## WORK REQUIRED
Restate word for word the lines of the entries below, starting with the line that holds "Predicted complex (target, then" and ending with the line that holds "structure tokens, strides", and no others.

## RECORDS TO USE
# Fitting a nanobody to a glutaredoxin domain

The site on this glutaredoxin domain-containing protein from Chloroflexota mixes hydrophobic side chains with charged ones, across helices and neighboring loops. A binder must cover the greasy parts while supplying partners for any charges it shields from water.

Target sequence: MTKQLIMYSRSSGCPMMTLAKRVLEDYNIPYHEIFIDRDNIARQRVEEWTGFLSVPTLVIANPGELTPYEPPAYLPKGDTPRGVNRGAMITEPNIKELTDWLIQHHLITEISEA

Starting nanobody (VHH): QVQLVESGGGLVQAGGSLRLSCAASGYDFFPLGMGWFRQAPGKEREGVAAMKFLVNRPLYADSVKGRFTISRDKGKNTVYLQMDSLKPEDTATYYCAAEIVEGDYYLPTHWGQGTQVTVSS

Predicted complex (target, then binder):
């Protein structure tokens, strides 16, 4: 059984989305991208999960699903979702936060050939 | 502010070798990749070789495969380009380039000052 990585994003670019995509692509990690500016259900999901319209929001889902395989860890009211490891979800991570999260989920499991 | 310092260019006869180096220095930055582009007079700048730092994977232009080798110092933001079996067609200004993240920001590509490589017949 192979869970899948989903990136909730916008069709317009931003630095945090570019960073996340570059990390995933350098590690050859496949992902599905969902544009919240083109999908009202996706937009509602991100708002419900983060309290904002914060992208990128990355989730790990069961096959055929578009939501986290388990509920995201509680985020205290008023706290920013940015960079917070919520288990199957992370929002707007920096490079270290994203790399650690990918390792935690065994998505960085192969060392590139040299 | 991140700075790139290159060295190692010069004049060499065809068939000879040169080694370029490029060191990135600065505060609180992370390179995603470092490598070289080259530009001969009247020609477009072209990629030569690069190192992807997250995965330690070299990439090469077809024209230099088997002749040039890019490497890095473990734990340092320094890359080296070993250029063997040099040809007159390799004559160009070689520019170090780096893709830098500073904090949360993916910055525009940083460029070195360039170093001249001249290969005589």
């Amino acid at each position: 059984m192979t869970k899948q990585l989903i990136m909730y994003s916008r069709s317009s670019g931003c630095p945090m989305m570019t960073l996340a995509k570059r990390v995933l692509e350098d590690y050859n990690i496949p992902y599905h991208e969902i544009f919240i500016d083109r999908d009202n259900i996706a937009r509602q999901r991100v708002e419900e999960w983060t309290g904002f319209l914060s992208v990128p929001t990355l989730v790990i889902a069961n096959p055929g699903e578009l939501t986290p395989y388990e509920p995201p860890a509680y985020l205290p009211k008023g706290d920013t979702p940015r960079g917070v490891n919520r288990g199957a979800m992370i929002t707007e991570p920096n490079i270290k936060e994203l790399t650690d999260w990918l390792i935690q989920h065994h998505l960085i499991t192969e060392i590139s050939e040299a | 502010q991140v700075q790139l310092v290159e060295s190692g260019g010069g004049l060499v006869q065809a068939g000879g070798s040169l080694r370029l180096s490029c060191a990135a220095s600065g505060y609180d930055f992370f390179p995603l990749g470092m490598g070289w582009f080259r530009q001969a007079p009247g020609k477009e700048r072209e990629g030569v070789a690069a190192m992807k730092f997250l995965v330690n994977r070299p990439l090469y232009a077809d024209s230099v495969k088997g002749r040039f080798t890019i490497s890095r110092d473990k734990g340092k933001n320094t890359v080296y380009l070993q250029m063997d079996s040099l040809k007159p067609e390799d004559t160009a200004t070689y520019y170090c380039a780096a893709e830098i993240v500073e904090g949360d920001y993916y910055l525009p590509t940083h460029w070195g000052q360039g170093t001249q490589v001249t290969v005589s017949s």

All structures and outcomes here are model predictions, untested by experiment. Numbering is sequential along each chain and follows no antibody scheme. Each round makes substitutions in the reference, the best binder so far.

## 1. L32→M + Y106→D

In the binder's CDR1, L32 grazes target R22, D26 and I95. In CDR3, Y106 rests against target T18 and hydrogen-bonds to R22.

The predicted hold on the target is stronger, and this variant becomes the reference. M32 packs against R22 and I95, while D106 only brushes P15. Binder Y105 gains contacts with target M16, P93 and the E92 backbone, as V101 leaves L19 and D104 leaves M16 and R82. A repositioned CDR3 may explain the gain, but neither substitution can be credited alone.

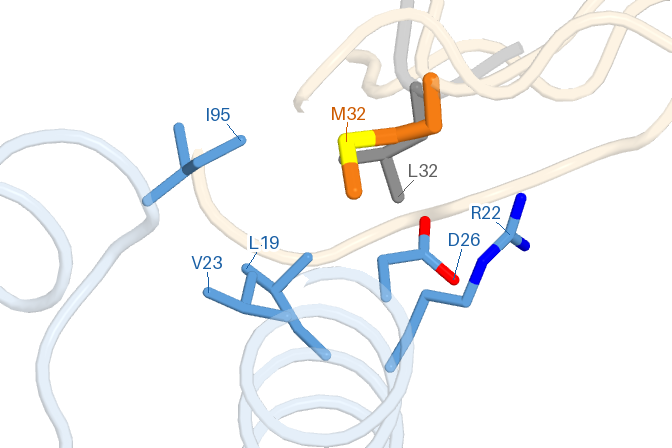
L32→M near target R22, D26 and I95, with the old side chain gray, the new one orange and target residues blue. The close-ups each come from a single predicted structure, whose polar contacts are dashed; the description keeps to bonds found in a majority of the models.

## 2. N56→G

## OUTPUT
Predicted complex (target, then binder):
């Protein structure tokens, strides 16, 4: 059984989305991208999960699903979702936060050939 | 502010070798990749070789495969380009380039000052 990585994003670019995509692509990690500016259900999901319209929001889902395989860890009211490891979800991570999260989920499991 | 310092260019006869180096220095930055582009007079700048730092994977232009080798110092933001079996067609200004993240920001590509490589017949 192979869970899948989903990136909730916008069709317009931003630095945090570019960073996340570059990390995933350098590690050859496949992902599905969902544009919240083109999908009202996706937009509602991100708002419900983060309290904002914060992208990128990355989730790990069961096959055929578009939501986290388990509920995201509680985020205290008023706290920013940015960079917070919520288990199957992370929002707007920096490079270290994203790399650690990918390792935690065994998505960085192969060392590139040299 | 991140700075790139290159060295190692010069004049060499065809068939000879040169080694370029490029060191990135600065505060609180992370390179995603470092490598070289080259530009001969009247020609477009072209990629030569690069190192992807997250995965330690070299990439090469077809024209230099088997002749040039890019490497890095473990734990340092320094890359080296070993250029063997040099040809007159390799004559160009070689520019170090780096893709830098500073904090949360993916910055525009940083460029070195360039170093001249001249290969005589």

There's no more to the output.